* _WHAT YOU HAVE TO DO_
Reproduce exactly only the lines from the line that holds "Problem. Take tyrosine" to the line that holds "Problem. This design", inclusive, in the listing below, and please leave out every picture.

* _RECORDS PROVIDED_

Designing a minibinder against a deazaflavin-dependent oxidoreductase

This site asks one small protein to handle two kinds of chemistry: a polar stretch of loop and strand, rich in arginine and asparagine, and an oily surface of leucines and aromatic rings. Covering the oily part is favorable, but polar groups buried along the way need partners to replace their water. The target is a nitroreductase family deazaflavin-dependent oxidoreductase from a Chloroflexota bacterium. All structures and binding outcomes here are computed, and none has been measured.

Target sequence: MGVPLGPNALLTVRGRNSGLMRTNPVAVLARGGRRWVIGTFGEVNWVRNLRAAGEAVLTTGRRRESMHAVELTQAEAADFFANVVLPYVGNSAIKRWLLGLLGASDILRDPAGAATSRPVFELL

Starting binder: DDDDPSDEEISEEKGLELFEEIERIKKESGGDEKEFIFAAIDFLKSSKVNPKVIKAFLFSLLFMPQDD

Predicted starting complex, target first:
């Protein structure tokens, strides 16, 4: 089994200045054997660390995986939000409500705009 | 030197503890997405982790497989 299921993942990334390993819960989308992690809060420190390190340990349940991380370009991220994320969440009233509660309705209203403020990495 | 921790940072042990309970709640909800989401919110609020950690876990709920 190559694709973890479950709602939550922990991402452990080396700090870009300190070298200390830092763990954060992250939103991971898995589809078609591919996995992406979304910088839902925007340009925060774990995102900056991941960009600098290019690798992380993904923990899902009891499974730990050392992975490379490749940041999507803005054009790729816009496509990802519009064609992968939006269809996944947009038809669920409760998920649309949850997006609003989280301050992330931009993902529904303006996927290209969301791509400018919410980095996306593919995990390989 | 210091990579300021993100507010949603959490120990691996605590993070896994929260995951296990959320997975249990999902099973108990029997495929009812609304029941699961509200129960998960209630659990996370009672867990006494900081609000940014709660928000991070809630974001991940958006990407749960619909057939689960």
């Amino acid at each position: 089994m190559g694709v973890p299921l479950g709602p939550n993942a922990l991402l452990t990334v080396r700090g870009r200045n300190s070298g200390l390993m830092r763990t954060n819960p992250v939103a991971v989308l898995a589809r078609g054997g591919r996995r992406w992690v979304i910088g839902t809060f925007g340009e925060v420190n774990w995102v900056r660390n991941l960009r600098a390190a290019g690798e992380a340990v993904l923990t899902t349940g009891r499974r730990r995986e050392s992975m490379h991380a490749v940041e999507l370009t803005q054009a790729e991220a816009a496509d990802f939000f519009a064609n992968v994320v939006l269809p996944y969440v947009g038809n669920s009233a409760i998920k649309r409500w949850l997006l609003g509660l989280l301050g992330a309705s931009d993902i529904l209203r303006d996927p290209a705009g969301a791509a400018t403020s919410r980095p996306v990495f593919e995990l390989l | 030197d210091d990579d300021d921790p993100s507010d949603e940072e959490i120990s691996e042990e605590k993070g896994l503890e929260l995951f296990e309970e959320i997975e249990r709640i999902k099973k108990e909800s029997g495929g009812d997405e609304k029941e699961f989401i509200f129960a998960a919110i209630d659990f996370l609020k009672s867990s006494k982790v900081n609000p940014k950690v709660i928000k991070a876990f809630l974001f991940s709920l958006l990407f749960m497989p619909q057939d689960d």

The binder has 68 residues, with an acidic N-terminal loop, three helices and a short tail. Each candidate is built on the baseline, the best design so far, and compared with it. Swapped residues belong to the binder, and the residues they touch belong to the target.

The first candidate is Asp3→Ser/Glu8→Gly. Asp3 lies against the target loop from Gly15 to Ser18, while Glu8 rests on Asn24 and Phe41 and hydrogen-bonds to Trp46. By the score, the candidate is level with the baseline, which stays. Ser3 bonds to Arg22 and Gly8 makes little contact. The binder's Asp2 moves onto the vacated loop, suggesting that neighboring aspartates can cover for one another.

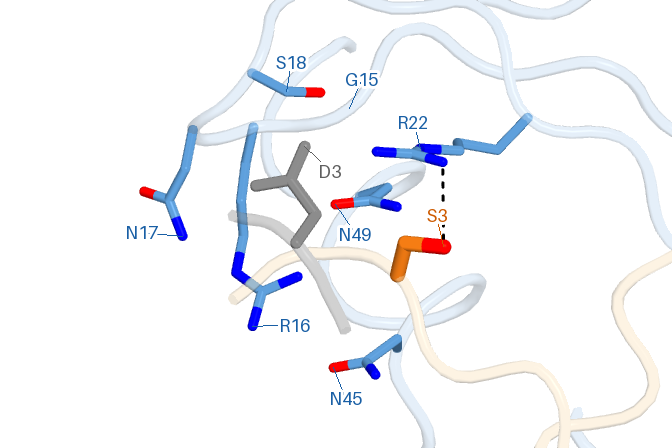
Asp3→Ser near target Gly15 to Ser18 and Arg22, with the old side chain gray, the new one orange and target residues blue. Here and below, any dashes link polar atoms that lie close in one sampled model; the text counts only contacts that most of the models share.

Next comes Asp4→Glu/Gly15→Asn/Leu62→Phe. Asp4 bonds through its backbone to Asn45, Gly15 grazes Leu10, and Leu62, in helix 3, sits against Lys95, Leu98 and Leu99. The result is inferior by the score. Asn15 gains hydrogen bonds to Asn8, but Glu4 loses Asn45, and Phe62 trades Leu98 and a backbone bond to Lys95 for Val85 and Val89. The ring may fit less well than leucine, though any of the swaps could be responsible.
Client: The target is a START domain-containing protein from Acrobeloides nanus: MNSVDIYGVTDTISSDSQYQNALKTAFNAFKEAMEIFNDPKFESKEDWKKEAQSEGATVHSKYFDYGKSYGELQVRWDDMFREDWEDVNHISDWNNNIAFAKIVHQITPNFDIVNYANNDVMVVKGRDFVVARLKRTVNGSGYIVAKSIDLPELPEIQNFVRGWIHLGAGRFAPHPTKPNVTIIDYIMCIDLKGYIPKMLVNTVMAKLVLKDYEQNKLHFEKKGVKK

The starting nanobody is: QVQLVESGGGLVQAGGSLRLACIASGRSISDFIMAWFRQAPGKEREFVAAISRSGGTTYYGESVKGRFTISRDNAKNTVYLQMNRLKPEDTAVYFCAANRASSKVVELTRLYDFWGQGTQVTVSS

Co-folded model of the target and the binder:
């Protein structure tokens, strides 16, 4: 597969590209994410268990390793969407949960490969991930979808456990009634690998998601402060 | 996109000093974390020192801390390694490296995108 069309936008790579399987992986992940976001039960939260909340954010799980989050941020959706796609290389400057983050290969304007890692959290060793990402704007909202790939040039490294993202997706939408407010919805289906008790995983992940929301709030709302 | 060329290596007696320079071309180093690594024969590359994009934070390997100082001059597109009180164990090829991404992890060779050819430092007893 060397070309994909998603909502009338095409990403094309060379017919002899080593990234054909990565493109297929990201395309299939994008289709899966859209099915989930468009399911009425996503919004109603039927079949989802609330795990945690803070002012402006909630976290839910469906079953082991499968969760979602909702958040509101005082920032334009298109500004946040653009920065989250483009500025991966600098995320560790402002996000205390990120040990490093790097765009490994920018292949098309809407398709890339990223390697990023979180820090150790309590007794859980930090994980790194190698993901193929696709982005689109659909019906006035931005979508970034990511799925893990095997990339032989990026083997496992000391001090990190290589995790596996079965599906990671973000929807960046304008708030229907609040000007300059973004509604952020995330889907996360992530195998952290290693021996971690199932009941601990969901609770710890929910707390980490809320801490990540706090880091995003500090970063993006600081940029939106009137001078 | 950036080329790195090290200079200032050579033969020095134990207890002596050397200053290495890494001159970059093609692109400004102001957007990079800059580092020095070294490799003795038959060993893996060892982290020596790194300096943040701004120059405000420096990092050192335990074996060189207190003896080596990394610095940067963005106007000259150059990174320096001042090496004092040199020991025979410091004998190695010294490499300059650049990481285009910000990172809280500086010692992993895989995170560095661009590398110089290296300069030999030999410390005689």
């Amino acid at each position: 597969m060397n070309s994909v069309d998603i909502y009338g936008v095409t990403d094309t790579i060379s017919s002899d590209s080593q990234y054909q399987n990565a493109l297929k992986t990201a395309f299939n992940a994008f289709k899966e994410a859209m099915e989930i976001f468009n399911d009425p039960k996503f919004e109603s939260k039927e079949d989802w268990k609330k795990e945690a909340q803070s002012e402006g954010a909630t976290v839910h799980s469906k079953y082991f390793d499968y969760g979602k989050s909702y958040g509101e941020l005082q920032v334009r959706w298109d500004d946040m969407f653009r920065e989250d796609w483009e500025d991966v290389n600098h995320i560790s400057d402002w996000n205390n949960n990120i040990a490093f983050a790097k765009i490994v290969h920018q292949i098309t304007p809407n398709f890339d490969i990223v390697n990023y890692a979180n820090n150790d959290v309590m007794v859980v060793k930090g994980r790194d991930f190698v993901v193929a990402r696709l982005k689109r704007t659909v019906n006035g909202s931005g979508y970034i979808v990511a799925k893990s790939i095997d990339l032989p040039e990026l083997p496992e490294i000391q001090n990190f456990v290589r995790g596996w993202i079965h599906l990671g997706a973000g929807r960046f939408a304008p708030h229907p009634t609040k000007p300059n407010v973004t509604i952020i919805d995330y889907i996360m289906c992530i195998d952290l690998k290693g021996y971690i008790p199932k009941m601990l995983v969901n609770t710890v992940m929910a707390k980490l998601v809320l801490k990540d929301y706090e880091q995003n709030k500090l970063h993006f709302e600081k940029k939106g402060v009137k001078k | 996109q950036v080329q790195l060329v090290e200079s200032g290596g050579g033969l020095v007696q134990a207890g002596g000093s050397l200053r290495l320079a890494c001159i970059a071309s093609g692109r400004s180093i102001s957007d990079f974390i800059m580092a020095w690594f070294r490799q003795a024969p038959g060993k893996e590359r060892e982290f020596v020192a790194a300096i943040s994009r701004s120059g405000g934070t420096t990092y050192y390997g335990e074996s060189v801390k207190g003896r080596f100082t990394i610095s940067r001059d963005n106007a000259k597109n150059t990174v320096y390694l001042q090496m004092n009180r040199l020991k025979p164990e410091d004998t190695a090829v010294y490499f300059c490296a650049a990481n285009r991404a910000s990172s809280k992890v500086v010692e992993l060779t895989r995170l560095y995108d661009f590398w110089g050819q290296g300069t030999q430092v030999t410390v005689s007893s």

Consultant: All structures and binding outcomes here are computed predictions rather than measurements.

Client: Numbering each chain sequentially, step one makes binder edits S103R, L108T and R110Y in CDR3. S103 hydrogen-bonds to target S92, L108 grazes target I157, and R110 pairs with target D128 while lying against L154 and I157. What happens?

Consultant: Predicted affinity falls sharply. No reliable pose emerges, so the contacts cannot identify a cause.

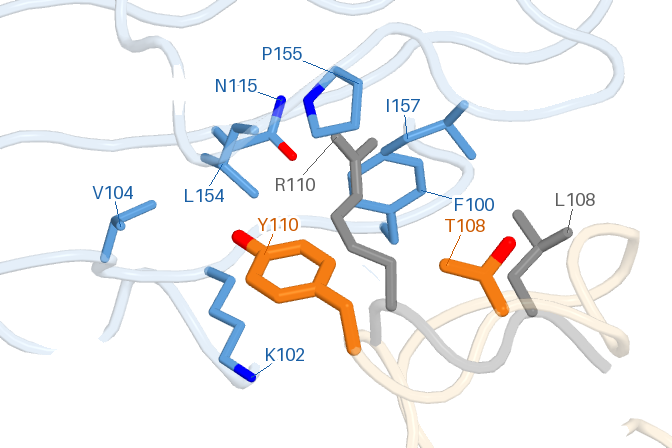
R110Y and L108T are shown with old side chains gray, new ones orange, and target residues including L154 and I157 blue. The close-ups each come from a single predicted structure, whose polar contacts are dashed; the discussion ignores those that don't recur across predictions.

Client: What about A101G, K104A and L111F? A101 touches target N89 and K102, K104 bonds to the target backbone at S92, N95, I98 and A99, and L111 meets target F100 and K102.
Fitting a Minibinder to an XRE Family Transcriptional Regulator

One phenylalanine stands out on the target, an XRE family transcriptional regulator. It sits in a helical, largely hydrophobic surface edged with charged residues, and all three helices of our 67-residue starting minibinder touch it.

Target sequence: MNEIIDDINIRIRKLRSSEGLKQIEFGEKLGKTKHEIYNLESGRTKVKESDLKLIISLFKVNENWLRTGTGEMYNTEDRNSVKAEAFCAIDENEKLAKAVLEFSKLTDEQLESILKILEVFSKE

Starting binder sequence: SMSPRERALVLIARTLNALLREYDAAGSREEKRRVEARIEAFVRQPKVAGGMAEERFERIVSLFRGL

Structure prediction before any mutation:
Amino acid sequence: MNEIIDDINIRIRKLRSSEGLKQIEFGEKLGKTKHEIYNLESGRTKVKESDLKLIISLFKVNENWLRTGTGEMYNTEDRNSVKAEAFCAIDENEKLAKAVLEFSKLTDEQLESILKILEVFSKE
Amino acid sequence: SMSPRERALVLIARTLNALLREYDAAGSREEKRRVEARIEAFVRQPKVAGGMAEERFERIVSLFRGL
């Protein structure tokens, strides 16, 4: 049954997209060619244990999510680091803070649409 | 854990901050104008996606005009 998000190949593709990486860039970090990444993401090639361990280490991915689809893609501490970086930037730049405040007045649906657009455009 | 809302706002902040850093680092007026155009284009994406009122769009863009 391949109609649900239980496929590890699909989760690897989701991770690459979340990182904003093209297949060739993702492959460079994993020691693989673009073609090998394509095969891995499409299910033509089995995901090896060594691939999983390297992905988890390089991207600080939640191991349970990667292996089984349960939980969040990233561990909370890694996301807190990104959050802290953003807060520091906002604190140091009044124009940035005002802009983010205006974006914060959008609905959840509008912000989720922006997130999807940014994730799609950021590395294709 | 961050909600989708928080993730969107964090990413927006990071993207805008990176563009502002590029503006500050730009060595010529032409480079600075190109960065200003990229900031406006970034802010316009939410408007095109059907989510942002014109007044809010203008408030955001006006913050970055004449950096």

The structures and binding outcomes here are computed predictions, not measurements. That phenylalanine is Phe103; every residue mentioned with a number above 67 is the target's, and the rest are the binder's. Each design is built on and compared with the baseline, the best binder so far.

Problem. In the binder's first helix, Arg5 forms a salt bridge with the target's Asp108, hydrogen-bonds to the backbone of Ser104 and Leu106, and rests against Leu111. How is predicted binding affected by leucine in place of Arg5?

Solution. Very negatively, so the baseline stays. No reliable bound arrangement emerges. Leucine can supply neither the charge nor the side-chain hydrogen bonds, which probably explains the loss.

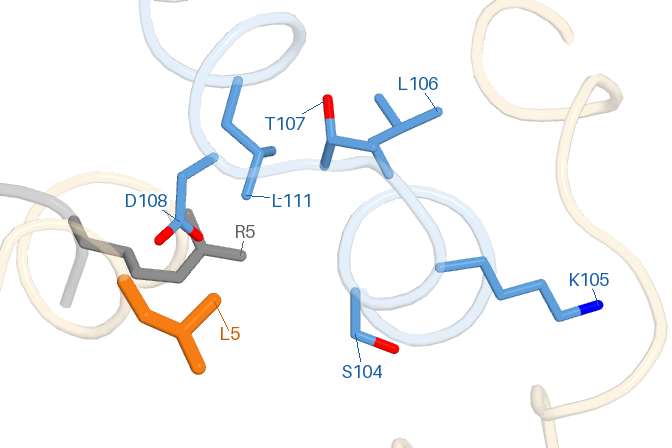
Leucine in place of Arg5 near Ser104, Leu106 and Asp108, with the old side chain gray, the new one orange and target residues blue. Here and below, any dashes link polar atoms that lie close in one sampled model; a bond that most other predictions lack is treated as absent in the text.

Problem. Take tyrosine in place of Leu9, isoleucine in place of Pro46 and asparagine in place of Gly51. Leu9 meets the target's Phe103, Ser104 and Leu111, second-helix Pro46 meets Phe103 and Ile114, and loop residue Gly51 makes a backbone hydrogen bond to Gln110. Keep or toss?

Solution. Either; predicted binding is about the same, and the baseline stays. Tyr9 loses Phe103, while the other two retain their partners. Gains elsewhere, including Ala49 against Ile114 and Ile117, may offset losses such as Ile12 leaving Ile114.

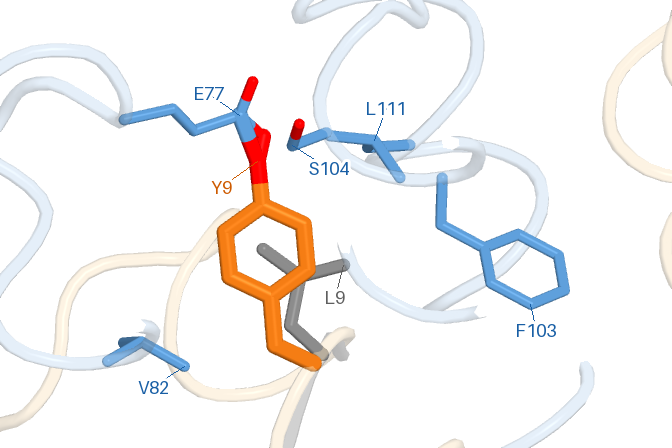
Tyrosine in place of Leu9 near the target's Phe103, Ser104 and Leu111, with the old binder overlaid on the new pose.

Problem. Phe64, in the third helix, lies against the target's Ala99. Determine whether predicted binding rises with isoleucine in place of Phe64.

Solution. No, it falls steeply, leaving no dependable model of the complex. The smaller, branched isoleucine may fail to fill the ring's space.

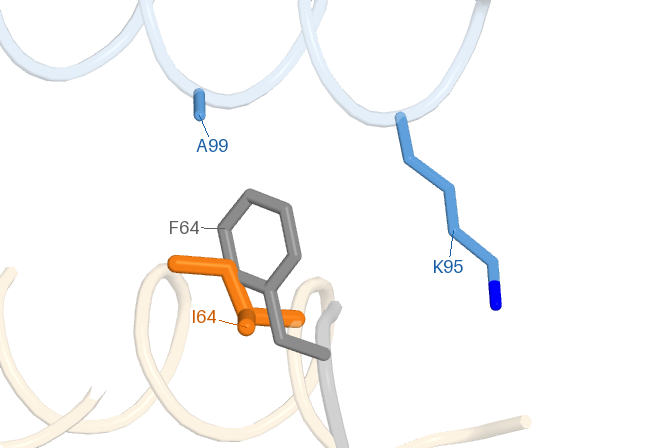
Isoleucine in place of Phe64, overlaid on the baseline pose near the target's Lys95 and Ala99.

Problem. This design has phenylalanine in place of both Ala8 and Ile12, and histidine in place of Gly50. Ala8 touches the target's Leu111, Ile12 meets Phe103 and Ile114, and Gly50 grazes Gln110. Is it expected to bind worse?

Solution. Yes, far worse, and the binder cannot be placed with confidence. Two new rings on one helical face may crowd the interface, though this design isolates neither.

* _SOLUTION TO THE PROBLEM_
Problem. Take tyrosine in place of Leu9, isoleucine in place of Pro46 and asparagine in place of Gly51. Leu9 meets the target's Phe103, Ser104 and Leu111, second-helix Pro46 meets Phe103 and Ile114, and loop residue Gly51 makes a backbone hydrogen bond to Gln110. Keep or toss?

Solution. Either; predicted binding is about the same, and the baseline stays. Tyr9 loses Phe103, while the other two retain their partners. Gains elsewhere, including Ala49 against Ile114 and Ile117, may offset losses such as Ile12 leaving Ile114.

Tyrosine in place of Leu9 near the target's Phe103, Ser104 and Leu111, with the old binder overlaid on the new pose.

Problem. Phe64, in the third helix, lies against the target's Ala99. Determine whether predicted binding rises with isoleucine in place of Phe64.

Solution. No, it falls steeply, leaving no dependable model of the complex. The smaller, branched isoleucine may fail to fill the ring's space.

Isoleucine in place of Phe64, overlaid on the baseline pose near the target's Lys95 and Ala99.

Problem. This design has phenylalanine in place of both Ala8 and Ile12, and histidine in place of Gly50. Ala8 touches the target's Leu111, Ile12 meets Phe103 and Ile114, and Gly50 grazes Gln110. Is it expected to bind worse?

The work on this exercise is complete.